(WHAT YOU NEED TO DO)
Each time a line of the listing holds "deaminase", copy that line.

(DATASET ENTRIES)
#####

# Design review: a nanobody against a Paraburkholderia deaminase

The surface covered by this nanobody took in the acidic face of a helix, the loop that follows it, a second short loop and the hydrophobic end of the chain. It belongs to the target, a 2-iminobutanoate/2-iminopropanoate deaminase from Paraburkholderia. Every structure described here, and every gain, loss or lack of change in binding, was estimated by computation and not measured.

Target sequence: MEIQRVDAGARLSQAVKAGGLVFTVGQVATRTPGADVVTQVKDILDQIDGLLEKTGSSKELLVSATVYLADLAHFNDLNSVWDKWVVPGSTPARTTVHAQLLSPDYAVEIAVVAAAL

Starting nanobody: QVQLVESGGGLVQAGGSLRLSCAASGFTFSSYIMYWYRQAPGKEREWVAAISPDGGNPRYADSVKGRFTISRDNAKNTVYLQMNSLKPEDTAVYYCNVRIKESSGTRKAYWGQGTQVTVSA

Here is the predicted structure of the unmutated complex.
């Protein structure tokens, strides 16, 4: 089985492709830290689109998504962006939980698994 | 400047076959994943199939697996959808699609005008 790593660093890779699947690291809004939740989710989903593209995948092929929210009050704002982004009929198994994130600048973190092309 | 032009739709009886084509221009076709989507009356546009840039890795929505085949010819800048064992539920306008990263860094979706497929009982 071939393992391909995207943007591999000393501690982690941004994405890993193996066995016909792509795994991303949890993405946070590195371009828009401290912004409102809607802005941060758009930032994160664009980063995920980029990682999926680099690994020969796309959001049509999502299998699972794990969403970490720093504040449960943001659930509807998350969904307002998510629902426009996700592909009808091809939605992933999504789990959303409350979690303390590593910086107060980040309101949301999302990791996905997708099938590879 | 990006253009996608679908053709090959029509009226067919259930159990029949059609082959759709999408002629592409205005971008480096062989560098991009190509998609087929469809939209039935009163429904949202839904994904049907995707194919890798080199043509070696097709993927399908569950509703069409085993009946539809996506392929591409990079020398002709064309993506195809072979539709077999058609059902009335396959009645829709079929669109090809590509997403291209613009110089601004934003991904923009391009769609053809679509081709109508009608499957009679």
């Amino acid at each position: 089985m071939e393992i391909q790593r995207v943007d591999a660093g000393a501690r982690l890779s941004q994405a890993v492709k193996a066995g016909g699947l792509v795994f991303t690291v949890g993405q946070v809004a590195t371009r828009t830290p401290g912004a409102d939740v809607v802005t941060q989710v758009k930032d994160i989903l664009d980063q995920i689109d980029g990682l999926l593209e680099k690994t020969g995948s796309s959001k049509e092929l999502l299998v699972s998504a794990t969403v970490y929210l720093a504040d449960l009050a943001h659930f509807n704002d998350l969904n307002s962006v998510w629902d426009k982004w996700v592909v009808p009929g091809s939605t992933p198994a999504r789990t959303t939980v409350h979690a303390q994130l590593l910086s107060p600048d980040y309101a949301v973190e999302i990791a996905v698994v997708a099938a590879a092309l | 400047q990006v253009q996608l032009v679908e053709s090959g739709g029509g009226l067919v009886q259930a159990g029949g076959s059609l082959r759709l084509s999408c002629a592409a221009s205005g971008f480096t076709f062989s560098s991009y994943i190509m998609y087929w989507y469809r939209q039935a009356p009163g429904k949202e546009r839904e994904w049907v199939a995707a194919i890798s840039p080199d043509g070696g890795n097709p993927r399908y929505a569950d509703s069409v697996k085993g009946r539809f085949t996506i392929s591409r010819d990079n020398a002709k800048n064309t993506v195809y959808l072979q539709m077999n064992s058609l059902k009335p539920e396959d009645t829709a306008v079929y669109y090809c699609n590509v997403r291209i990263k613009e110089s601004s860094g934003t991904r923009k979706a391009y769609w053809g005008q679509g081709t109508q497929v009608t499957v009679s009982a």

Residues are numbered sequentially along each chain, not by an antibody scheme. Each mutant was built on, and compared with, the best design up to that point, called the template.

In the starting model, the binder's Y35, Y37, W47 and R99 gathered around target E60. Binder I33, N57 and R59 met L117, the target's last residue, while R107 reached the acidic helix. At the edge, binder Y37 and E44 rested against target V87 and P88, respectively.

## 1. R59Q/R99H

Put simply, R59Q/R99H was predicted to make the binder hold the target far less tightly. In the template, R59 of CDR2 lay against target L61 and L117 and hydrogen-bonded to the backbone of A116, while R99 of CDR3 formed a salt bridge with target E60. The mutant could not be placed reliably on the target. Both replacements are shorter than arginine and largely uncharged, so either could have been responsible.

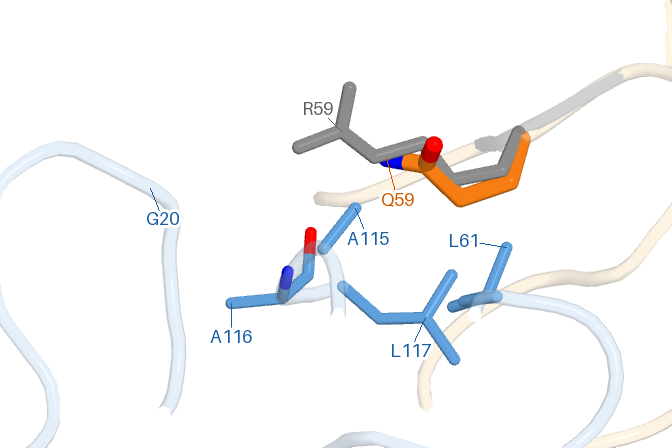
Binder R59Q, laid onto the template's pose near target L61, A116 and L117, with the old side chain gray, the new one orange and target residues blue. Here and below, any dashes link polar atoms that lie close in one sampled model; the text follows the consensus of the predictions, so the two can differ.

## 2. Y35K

#####

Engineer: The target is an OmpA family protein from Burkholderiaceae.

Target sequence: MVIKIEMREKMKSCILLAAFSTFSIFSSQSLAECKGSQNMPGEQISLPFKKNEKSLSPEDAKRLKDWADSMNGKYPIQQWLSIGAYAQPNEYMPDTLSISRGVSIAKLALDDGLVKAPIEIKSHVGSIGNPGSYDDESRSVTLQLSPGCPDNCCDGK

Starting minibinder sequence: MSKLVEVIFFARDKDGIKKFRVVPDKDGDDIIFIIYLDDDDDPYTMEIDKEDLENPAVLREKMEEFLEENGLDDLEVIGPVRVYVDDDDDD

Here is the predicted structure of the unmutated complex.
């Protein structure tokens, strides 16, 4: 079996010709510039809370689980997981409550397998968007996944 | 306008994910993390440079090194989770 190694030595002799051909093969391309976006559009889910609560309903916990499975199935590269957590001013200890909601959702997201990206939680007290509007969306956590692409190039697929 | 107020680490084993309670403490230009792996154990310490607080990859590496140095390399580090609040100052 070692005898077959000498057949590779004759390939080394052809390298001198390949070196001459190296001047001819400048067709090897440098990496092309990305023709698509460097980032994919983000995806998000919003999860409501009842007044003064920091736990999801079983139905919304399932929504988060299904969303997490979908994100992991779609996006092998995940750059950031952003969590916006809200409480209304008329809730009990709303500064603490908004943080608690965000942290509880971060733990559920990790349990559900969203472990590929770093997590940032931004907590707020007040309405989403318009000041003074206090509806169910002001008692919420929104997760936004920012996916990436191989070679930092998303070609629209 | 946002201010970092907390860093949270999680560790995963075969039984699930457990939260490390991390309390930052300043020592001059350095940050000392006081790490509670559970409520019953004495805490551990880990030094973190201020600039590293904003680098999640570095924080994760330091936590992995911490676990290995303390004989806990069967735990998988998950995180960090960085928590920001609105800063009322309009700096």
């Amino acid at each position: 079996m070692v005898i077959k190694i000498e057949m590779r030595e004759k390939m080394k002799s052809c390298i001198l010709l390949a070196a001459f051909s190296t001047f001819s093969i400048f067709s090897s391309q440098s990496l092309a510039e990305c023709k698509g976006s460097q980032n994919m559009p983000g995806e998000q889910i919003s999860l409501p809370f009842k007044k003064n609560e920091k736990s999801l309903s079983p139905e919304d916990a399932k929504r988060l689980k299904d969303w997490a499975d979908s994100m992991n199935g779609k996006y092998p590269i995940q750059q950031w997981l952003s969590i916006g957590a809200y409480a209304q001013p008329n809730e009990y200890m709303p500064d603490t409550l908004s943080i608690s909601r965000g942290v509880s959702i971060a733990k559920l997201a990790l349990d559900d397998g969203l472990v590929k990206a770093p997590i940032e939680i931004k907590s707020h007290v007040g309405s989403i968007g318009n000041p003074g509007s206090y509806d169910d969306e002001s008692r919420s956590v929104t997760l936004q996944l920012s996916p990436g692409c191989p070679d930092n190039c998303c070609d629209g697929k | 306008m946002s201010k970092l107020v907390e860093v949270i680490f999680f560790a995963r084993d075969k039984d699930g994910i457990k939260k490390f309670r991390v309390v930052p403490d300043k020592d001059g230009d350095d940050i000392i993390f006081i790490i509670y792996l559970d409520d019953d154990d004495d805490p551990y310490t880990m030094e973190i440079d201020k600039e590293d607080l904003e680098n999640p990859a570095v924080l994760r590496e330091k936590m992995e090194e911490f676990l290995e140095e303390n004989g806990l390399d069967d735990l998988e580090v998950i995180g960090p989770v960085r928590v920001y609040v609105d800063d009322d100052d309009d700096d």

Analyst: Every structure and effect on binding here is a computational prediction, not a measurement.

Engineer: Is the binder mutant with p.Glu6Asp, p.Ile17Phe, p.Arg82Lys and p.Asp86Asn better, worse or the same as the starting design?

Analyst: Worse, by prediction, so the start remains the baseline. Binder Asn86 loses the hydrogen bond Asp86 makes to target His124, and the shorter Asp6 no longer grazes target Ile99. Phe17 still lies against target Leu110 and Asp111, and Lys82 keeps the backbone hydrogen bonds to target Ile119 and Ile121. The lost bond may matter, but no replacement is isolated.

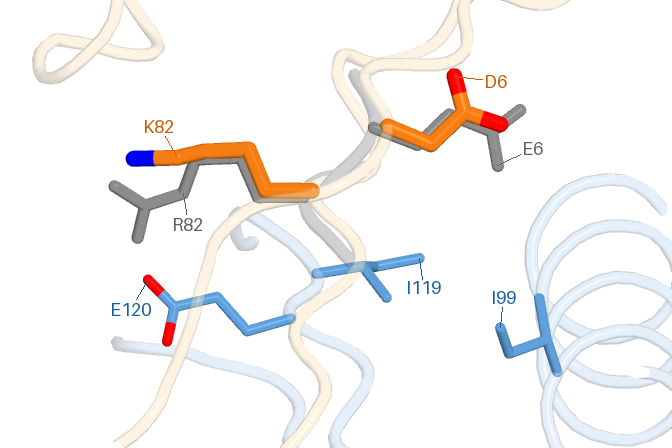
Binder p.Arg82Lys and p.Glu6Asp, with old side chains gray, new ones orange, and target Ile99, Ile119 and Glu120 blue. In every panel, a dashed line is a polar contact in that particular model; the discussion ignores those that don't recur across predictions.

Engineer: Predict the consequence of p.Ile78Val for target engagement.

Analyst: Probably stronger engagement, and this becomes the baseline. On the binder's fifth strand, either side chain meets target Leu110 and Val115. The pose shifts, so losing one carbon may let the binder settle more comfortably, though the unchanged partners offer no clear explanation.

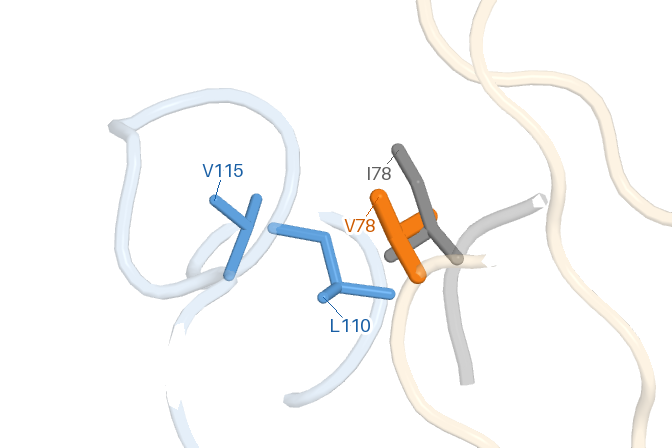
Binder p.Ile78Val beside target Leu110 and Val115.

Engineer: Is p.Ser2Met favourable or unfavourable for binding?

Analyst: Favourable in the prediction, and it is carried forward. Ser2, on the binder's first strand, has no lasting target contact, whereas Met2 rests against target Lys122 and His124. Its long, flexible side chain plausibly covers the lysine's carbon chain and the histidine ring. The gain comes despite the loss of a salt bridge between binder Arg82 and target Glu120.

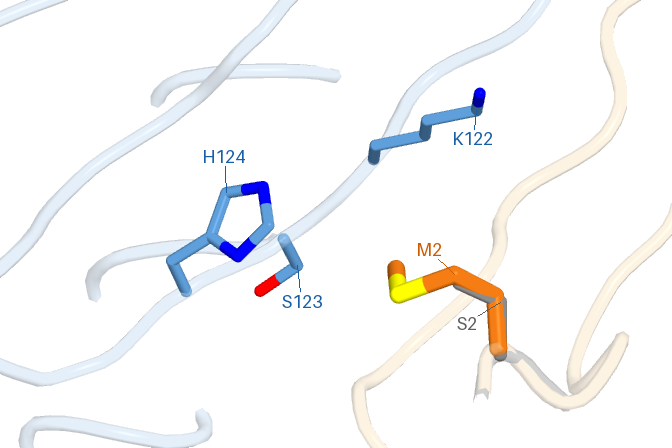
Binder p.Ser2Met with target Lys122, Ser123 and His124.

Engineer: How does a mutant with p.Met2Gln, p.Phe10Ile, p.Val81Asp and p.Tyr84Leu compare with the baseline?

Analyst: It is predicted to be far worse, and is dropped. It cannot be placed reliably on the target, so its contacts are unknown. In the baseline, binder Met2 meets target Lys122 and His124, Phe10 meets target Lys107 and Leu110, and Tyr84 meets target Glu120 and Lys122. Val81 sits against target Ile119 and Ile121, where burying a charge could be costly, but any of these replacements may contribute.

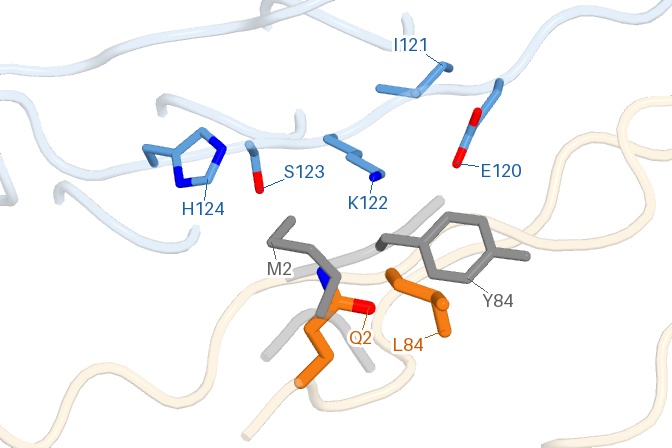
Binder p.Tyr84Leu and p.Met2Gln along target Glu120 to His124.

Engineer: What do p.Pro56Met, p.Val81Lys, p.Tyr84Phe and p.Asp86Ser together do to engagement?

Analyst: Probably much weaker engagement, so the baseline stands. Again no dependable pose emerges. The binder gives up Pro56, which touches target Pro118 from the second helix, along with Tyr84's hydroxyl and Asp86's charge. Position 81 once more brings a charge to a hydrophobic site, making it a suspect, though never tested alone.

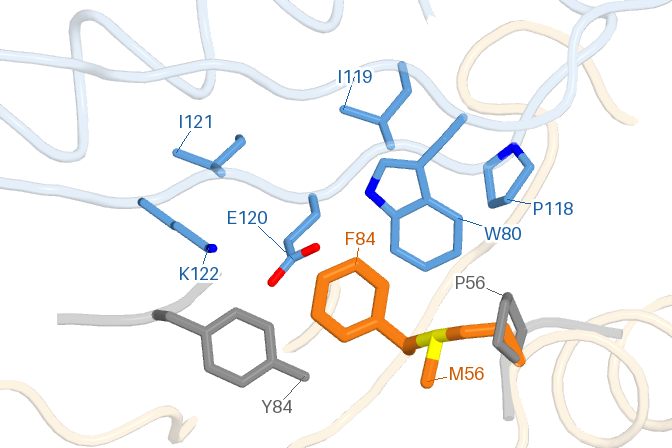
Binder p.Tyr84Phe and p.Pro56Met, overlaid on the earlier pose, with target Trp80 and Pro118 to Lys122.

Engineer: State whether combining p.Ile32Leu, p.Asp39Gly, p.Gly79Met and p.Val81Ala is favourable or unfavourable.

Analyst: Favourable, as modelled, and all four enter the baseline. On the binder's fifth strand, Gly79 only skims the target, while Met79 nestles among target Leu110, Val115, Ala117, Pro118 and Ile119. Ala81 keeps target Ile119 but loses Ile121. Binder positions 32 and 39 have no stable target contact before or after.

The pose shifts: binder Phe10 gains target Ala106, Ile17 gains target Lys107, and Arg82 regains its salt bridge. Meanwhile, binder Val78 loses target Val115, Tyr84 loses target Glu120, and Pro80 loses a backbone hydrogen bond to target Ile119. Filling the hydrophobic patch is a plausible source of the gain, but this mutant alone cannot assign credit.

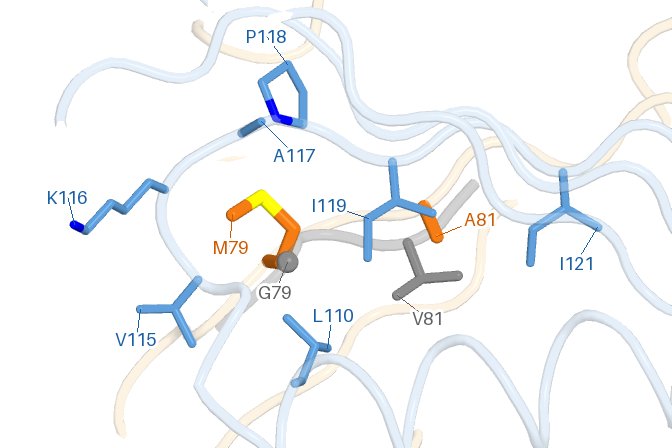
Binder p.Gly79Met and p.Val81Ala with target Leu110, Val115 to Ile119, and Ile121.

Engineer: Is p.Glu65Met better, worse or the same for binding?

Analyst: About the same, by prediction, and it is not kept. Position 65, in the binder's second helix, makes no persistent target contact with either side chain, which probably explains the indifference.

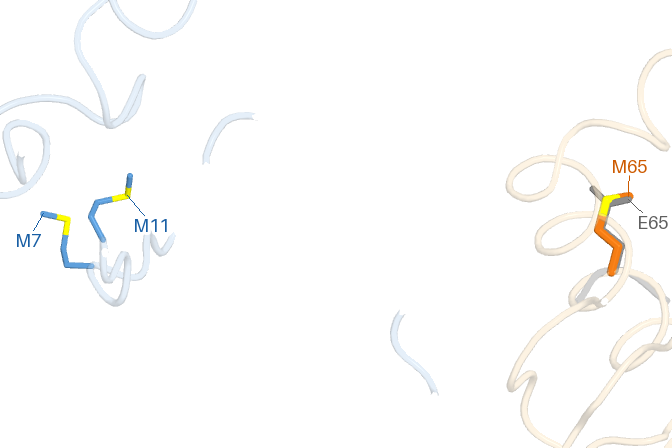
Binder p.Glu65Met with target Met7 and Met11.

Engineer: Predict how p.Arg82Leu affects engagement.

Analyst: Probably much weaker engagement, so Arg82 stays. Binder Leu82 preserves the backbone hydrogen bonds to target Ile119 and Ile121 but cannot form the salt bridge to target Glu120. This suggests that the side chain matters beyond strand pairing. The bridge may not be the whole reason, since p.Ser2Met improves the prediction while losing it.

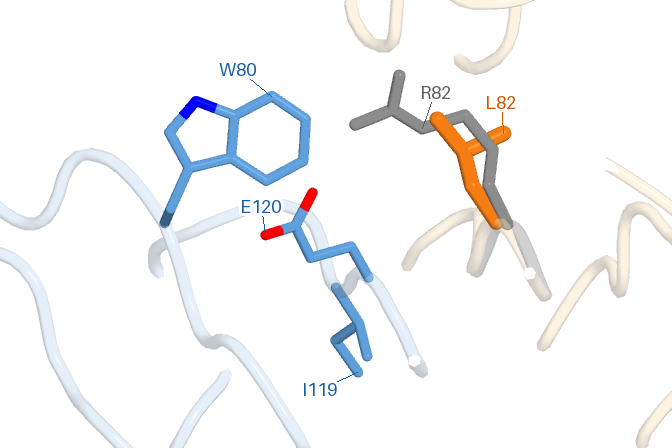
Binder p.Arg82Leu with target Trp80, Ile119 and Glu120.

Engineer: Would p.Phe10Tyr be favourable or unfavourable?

#####

(ANSWER TO THIS EXERCISE)
# Design review: a nanobody against a Paraburkholderia deaminase
The surface covered by this nanobody took in the acidic face of a helix, the loop that follows it, a second short loop and the hydrophobic end of the chain. It belongs to the target, a 2-iminobutanoate/2-iminopropanoate deaminase from Paraburkholderia. Every structure described here, and every gain, loss or lack of change in binding, was estimated by computation and not measured.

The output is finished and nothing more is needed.